Assignment -
With the pictures left out, return exactly the lines from the one containing "Biochemist: What does" through the end of the listing below.
Start of Block
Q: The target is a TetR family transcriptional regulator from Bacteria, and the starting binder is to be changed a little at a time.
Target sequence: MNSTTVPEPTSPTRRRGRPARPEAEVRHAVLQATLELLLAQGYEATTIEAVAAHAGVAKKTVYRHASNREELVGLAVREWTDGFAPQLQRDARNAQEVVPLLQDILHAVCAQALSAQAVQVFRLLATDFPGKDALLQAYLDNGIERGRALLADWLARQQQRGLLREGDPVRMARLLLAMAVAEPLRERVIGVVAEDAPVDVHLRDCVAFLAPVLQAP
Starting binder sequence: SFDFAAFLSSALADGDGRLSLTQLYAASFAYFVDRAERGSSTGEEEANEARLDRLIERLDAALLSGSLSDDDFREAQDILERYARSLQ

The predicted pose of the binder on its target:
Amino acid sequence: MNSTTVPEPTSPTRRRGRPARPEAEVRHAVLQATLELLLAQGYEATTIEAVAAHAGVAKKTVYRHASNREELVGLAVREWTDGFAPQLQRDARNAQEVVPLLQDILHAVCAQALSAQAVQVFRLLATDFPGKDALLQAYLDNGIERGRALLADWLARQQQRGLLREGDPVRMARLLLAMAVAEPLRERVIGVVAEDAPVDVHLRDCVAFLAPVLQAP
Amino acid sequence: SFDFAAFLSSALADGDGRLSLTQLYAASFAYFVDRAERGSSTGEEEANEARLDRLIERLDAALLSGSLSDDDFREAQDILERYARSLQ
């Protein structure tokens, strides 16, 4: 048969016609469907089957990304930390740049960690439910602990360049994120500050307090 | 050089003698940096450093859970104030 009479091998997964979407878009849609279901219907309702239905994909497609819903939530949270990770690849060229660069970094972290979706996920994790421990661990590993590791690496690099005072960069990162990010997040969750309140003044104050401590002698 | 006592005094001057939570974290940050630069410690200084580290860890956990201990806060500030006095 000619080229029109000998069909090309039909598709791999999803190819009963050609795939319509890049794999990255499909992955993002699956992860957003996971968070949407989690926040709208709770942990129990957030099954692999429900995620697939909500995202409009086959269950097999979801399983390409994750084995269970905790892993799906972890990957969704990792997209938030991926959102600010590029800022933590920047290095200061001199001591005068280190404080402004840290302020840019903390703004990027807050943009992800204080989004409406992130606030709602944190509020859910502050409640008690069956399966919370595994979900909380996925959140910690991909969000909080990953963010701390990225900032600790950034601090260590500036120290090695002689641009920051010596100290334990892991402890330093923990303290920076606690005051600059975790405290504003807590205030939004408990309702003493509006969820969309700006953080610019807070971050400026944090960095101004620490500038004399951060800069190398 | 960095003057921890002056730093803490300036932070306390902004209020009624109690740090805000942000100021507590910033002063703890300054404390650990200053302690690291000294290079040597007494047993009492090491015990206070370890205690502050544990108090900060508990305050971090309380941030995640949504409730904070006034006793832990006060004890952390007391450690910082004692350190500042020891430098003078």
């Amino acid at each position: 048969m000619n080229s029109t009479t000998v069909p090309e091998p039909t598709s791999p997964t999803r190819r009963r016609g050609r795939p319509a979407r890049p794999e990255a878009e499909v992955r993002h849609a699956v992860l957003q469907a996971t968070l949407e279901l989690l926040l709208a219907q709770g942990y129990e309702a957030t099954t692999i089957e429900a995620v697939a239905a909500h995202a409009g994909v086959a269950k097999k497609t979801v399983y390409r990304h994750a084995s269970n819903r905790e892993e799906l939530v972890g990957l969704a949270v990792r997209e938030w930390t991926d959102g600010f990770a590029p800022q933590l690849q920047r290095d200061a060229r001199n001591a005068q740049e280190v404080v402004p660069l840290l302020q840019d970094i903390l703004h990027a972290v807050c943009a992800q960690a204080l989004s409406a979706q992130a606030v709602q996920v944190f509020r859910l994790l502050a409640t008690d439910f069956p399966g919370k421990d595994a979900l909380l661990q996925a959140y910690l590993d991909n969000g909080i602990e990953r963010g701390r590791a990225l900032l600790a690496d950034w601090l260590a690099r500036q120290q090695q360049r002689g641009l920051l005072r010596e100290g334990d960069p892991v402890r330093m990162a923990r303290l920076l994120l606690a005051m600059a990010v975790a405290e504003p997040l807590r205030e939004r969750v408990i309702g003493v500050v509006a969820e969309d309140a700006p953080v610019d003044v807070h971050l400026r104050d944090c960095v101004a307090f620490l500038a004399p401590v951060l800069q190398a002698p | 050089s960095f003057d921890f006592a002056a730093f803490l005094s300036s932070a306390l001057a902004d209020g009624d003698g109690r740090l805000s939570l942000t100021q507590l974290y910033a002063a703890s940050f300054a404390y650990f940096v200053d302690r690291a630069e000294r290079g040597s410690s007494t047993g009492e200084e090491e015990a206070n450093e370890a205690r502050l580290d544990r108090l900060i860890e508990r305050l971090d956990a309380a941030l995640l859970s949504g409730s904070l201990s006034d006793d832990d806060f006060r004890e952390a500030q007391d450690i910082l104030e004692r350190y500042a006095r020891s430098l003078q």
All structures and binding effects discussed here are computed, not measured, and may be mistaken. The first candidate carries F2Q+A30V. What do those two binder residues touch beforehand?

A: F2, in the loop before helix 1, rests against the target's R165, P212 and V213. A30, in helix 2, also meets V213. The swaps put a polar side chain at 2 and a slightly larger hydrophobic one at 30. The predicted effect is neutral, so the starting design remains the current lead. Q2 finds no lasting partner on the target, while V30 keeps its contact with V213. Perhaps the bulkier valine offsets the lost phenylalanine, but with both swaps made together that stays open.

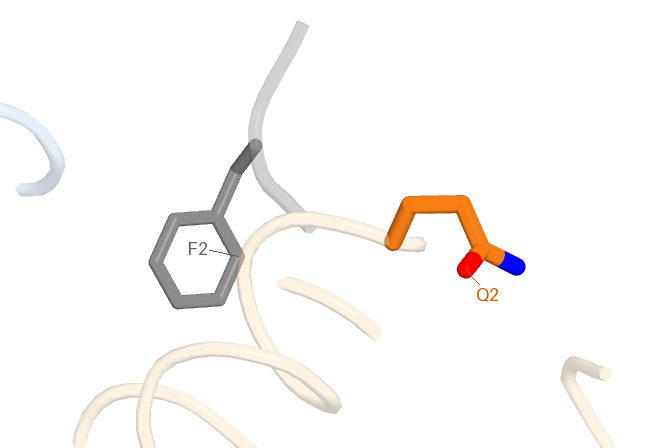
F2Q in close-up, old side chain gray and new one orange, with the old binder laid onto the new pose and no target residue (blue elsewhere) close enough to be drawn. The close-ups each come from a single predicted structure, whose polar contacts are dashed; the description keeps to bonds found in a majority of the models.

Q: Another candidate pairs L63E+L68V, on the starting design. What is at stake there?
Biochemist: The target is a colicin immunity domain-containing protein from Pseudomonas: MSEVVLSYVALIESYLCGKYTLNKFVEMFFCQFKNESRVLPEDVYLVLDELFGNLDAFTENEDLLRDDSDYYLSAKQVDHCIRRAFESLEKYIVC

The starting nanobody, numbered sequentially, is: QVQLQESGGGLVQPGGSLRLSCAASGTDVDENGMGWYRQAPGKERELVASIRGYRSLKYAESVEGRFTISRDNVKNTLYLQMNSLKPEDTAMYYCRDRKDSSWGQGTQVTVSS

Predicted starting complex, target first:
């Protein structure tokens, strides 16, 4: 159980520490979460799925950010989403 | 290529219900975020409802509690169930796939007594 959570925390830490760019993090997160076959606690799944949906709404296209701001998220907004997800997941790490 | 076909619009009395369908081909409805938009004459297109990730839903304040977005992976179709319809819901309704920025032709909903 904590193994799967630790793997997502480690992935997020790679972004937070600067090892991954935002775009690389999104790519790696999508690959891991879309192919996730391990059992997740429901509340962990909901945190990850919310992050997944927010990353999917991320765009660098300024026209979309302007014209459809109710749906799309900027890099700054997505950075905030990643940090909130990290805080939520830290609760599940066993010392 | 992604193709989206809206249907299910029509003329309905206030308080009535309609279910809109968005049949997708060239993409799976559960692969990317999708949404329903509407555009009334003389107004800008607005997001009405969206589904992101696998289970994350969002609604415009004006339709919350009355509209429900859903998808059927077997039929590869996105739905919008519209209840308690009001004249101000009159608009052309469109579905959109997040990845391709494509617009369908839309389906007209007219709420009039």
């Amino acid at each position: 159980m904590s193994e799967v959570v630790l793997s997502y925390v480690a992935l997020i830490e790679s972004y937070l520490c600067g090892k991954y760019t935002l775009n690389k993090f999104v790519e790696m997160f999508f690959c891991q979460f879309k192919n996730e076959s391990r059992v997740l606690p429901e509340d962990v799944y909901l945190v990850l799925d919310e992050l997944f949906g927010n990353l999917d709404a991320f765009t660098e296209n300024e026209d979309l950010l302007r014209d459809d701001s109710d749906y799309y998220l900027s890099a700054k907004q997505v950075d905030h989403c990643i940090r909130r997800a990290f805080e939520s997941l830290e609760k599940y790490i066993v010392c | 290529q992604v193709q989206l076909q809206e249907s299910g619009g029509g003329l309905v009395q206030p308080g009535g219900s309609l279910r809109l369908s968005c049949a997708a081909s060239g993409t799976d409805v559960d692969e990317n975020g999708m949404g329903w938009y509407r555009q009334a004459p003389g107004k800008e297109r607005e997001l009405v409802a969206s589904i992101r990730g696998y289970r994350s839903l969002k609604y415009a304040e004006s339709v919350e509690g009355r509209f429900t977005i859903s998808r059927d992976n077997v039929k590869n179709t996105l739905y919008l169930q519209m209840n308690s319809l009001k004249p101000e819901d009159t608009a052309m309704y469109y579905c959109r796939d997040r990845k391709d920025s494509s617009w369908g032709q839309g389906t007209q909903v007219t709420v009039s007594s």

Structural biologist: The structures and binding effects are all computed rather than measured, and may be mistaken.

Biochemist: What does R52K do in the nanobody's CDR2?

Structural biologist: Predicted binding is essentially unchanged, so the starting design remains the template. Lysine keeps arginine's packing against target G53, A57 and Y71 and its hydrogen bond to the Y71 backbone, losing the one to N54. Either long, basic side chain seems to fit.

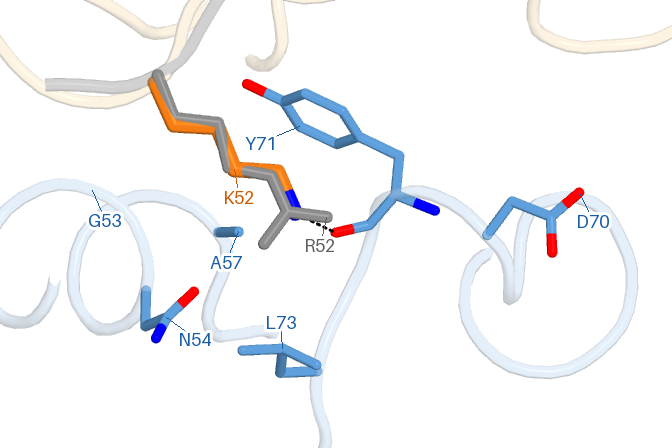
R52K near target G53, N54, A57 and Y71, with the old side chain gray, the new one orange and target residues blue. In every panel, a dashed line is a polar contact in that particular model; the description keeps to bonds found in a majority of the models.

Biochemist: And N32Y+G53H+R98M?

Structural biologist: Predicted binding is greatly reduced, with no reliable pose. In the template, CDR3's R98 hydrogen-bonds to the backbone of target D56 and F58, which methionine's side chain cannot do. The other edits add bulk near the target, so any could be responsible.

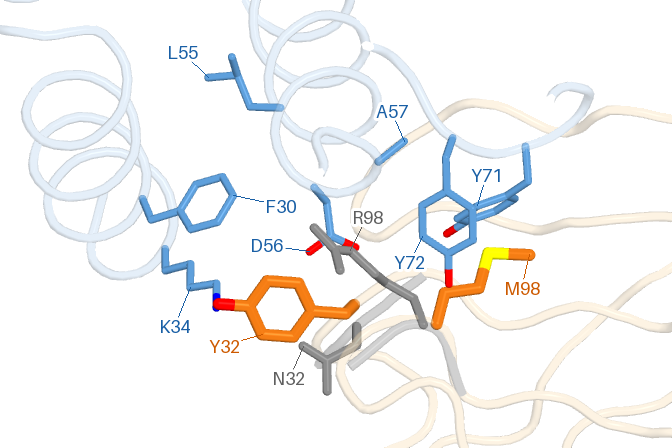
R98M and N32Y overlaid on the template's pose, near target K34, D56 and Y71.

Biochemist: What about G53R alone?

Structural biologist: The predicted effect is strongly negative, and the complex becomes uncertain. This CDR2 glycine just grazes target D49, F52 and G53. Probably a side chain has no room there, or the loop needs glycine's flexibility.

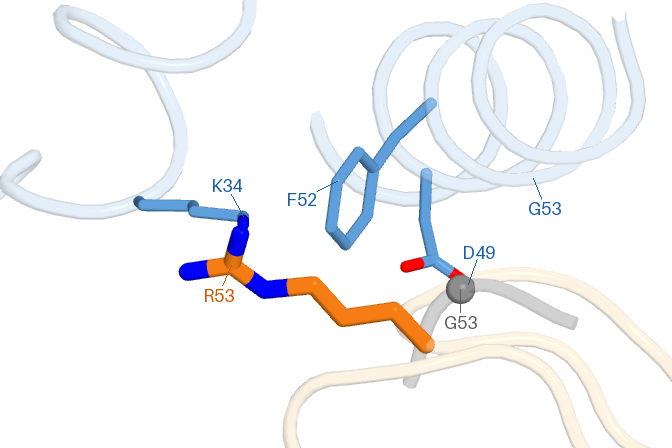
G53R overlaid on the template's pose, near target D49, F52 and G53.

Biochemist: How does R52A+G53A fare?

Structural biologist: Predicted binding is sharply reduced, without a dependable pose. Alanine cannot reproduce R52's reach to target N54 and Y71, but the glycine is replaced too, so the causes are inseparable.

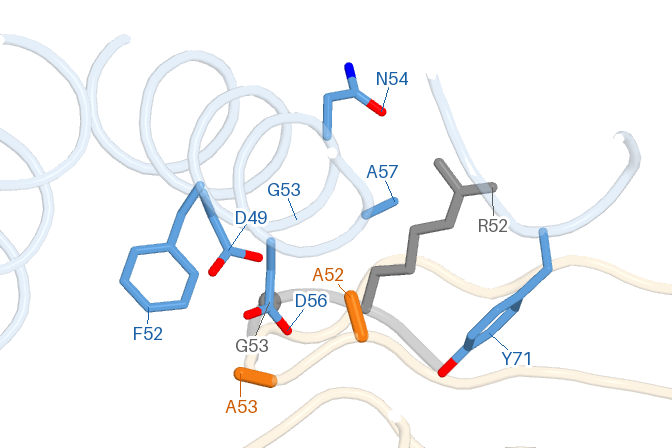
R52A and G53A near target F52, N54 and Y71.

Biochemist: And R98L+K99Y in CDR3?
End of Block
Result for this task -
Biochemist: What does R52K do in the nanobody's CDR2?

Structural biologist: Predicted binding is essentially unchanged, so the starting design remains the template. Lysine keeps arginine's packing against target G53, A57 and Y71 and its hydrogen bond to the Y71 backbone, losing the one to N54. Either long, basic side chain seems to fit.

R52K near target G53, N54, A57 and Y71, with the old side chain gray, the new one orange and target residues blue. In every panel, a dashed line is a polar contact in that particular model; the description keeps to bonds found in a majority of the models.

Biochemist: And N32Y+G53H+R98M?

Structural biologist: Predicted binding is greatly reduced, with no reliable pose. In the template, CDR3's R98 hydrogen-bonds to the backbone of target D56 and F58, which methionine's side chain cannot do. The other edits add bulk near the target, so any could be responsible.

R98M and N32Y overlaid on the template's pose, near target K34, D56 and Y71.

Biochemist: What about G53R alone?

Structural biologist: The predicted effect is strongly negative, and the complex becomes uncertain. This CDR2 glycine just grazes target D49, F52 and G53. Probably a side chain has no room there, or the loop needs glycine's flexibility.

G53R overlaid on the template's pose, near target D49, F52 and G53.

Biochemist: How does R52A+G53A fare?

Structural biologist: Predicted binding is sharply reduced, without a dependable pose. Alanine cannot reproduce R52's reach to target N54 and Y71, but the glycine is replaced too, so the causes are inseparable.

R52A and G53A near target F52, N54 and Y71.

Biochemist: And R98L+K99Y in CDR3?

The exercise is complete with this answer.